= Andrew Anagnost =

American engineer and business executive

Andrew Anagnost is the President and CEO of Autodesk, having been appointed to the positions in 2017. He took over the positions from Carl Bass, who resigned in February 2017. Before the promotion, he had served in various other roles for the company since joining in 1997. He holds degrees from California State University, Northridge and Stanford University.
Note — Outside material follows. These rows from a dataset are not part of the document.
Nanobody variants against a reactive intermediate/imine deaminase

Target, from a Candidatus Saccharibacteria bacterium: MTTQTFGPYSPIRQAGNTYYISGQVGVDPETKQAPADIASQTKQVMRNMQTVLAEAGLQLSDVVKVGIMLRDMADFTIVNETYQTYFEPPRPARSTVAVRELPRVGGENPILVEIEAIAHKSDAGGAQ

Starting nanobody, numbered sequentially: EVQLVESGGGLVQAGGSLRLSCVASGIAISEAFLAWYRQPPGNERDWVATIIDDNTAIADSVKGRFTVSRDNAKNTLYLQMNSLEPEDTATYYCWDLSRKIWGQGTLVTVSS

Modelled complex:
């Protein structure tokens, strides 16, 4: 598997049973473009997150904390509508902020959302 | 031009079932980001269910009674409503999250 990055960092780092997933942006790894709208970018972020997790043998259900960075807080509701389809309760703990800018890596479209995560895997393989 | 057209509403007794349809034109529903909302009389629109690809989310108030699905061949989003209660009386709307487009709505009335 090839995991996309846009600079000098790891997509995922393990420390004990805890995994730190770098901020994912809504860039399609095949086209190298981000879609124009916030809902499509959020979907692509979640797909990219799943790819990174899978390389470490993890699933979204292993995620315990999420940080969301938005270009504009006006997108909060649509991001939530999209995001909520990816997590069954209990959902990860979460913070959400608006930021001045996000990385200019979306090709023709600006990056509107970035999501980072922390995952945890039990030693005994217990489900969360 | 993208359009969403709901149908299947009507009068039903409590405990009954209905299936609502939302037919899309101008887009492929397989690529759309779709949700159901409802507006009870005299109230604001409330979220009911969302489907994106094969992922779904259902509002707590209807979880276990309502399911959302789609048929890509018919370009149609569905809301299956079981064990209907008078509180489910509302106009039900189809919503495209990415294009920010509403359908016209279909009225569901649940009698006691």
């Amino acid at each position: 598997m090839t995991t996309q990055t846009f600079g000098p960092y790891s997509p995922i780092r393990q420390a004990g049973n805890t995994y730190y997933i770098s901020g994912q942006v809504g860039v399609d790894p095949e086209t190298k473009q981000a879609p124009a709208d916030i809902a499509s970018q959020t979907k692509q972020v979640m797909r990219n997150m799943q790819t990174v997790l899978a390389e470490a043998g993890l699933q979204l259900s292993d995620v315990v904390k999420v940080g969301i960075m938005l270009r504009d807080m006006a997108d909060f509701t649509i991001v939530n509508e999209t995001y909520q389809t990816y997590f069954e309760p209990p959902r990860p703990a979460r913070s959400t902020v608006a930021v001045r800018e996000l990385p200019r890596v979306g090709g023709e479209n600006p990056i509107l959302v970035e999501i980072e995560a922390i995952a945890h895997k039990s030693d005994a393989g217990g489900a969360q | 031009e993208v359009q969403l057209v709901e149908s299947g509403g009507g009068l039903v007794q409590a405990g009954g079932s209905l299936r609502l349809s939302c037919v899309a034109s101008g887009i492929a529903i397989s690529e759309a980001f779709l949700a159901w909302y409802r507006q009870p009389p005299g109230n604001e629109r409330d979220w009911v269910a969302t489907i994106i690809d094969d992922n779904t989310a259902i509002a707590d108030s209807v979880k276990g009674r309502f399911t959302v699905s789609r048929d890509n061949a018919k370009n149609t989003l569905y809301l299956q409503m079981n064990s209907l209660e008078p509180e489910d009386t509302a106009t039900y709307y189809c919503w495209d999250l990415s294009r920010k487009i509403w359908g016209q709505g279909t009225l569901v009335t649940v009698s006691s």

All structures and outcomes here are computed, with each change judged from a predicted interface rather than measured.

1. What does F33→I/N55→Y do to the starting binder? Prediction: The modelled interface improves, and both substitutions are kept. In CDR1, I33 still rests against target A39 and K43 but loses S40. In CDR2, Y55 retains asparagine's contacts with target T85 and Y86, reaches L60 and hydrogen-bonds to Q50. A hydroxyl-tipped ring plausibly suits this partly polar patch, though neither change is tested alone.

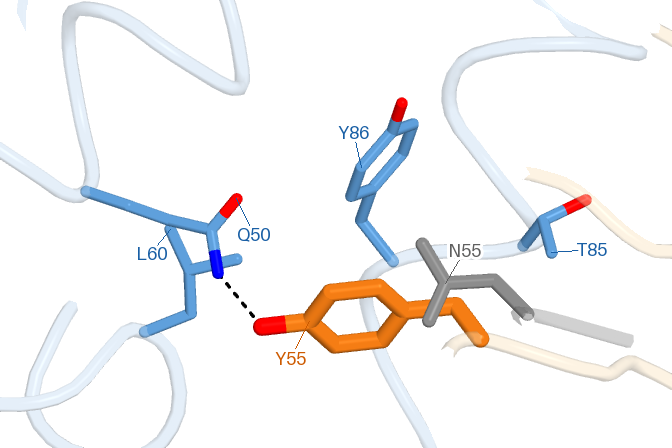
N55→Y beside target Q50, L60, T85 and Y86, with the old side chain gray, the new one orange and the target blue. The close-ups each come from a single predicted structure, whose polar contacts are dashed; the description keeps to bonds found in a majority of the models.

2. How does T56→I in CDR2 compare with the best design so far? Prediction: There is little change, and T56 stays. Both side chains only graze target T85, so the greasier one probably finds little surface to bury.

== Early life and education ==
Anagnost grew up in Van Nuys, California and initially dropped out of high school. After issues with legal and educational authorities, his family helped him enroll in a new high school and he went on to graduate. Afterwards, Anagnost went on to earn a bachelor's degree in mechanical engineering from California State University, Northridge (CSUN) in 1987. His mother, sister, and brother also graduated from CSUN. During his bachelor's degree, Anagnost completed an internship at Lockheed Martin. He later obtained an MS in engineering science and a PhD in aeronautical engineering with a minor in computer science from Stanford University.

== Career ==
Following graduation from his bachelor's, Anagnost initially worked as a composites structure engineer and propulsion installation engineer at Lockheed Martin, where he had previously interned. He left the position to pursue his further education at Stanford, leading to a position at the NASA Ames Research Center as a National Research Council post-doctoral fellow. Finding the aeronautics business 'too slow', he joined the Exa Corporation in Boston in 1992, before joining Autodesk as a product manager in 1997.

Early on in his career at Autodesk, he led development of the company’s manufacturing products and increased the revenue of Autodesk Inventor five-fold to more than $500 million. Working his way up through the company over the years, he achieved the position of Chief Marketing Officer and SVP of the Business Strategy & Marketing. In these roles, he was credited with Autodesk's transition to software as a service, as well as the adoption of cloud computing.

Following the resignation of Carl Bass, Anagnost was appointed as interim-CEO together with Amar Hanspal, the Chief Product Officer. Following a four month search, Anagnost was permanently appointed as President and CEO of the company. In this role, Anagnost has pushed for a refocus of the company on software for construction, leading to the demise of some other company ventures and a workforce slash which saw 1,200 employees lose their job at the company. As part of the new focus, Autodesk acquired construction tech start-ups PlanGrid for $875 million, the company's biggest ever acquisition, and BuildingConnected for $275 million in 2018. Additionally, since becoming CEO, the company's share price has nearly tripled and Autodesk has reached a market value of $41.1B, entering the Forbes Global 2000 and Fortune 500.

== Personal life and philanthropy ==
Growing up, Anagnost's dream job was to work on space ships for NASA. He enjoys reading science fiction novels, with The Fountains of Paradise being one of his favorite works, and is a fan of both the Star Wars and Star Trek franchises.

In 2018, Anagnost was one of the judges in the Annual Engineering Showcase at his alma mater CSUN and hosted a talk at the university. The following year he was rewarded with the 2019 Distinguished Alumni Award from CSUN. That same year, Anagnost and his wife donated $300,000 to the university to establish the Teresa Sendra-Anagnost Memorial Scholarship Endowment in honor of his mother, who died in 2011 after suffering complications from cardiac surgery. The endowment supports outstanding students in the university's College of Engineering and Computer Science through funding of their education. Autodesk also donated $1 million to CSUN in 2020 to support the founding and construction of a Center for Integrated Design and Advanced Manufacturing at the university.

In 2025, the CSUN College of Engineering & Computer Science was renamed the Andrew J. Anagnost College of Engineering & Computer Science after Anagnost donated $20 million to the university.